Desert Beetle Inspires Frost Control Technique

Photolithography technique could mean energy and cost savings in keeping vital equipment dry.

Researchers have discovered how chemical micro-patterns can beused to control frost formation due to condensation with inspiration from the shell of a beetle.

Crawling in one of the hottest climates, the Namib Desert Beetle collects airborne water molecules at the top of each bump of its shell. The beetle can drink from this water using flat paths which direct collected water to the beetle’s mouth.

The Namib Desert Beetle collects airborne water using the bumps along its shell.

The Namib Desert Beetle collects airborne water using the bumps along its shell.

“The main takeaway from the Desert Beetle is we can control where dew drops grow,” said Jonathan Boreyko, assistant professor of Biomedical Engineering and Mechanics at Virginia Tech.
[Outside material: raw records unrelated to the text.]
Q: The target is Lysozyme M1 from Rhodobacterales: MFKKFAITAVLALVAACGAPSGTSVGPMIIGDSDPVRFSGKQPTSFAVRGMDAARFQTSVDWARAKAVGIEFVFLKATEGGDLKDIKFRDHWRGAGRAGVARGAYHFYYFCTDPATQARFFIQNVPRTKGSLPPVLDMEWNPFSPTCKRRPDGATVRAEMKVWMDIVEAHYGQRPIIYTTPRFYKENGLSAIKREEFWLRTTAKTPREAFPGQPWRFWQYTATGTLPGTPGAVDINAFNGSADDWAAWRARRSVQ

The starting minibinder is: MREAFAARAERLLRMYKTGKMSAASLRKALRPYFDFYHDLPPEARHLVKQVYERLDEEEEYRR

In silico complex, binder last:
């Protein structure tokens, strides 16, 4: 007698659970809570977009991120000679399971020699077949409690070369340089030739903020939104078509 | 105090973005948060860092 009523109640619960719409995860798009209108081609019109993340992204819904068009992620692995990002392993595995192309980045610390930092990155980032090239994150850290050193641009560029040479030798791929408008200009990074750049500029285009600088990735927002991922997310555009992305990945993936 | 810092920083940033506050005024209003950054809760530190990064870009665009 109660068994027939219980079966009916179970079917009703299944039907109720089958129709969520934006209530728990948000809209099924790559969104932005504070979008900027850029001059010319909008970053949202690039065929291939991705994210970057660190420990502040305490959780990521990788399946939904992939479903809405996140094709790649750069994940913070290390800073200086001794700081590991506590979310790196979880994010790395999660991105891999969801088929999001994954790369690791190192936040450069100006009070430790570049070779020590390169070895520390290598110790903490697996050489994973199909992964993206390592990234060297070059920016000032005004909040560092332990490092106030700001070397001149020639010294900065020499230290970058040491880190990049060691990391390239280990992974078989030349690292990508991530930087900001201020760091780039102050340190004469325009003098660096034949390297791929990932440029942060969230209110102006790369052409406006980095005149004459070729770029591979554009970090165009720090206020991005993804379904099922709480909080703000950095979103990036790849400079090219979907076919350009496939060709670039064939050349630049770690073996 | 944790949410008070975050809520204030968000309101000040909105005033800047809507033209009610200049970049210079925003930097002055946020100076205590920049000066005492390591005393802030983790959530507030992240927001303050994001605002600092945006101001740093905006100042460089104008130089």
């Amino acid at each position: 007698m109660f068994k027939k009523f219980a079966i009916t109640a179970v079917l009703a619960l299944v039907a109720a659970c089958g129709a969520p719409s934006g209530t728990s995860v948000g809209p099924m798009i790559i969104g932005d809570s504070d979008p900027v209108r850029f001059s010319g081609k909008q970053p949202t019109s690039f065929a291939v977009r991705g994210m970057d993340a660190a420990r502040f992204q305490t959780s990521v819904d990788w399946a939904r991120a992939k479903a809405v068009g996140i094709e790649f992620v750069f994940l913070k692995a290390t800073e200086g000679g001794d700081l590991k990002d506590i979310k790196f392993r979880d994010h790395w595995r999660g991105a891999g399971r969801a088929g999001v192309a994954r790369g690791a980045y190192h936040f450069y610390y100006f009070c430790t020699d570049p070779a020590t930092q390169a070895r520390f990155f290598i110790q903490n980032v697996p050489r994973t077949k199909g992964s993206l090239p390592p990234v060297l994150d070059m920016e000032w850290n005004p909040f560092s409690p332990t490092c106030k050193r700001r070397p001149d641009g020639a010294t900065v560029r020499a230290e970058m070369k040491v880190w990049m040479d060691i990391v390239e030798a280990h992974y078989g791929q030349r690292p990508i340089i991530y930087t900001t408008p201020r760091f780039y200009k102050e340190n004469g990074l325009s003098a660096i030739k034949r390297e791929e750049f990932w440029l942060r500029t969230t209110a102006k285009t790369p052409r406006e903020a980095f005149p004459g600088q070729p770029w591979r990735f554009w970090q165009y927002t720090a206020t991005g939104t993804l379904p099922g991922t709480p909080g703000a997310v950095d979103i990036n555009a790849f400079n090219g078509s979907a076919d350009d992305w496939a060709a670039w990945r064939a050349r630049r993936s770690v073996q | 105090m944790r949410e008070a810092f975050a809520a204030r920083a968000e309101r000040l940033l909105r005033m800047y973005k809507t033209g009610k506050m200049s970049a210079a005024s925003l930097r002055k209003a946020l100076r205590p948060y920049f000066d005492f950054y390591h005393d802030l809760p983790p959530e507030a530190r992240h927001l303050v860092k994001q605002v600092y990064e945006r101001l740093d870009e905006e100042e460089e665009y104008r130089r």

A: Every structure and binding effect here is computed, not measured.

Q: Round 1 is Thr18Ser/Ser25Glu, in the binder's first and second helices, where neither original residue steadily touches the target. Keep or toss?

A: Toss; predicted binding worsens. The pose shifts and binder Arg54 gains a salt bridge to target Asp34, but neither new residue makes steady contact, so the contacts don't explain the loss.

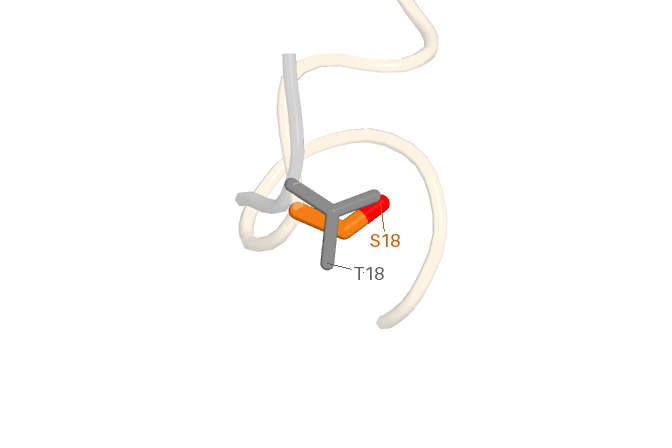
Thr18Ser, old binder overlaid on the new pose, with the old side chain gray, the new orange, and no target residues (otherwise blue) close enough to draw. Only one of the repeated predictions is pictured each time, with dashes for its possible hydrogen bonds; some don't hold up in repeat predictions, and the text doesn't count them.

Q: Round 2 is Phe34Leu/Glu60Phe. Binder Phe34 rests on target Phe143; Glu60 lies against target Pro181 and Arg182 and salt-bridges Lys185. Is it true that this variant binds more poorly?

Controlling Frost via Photolithography

By means of photolithography – a process using light to transfer patterns from a photomask to a light-sensitive chemical on a substrate – scientists can persuade chemical arrays to attract water onto a surface that would normally repel water. With this technique, frost can be controlled or altogether prevented.

This chemical pattern was used by researchers from Virginia Tech on a thin film of about one centimeter to control frost.

Although photolithography is used for micro-scale fabrication, researchers believe upscaling is possible using hydrophilic patterns overtop of hydrophobic surfaces.

A mask is illuminated with intensive light i the UV region in a photolithographic production process. (Image courtesy The National Metrology Institute of Germany.)

A mask is illuminated with intensive light i the UV region in a photolithographic production process. (Image courtesy of The National Metrology Institute of Germany.)

“We made a single dry zone around a piece of ice,” Boreyko said. “Dew drops preferentially grow on the array of hydrophilic dots. When the dots are spaced far enough apart and one of the drops freezes into ice, the ice is no longer able to spread frost to the neighboring drops because they are too far away. Instead, the drops actually evaporate completely, creating a dry zone around the ice.”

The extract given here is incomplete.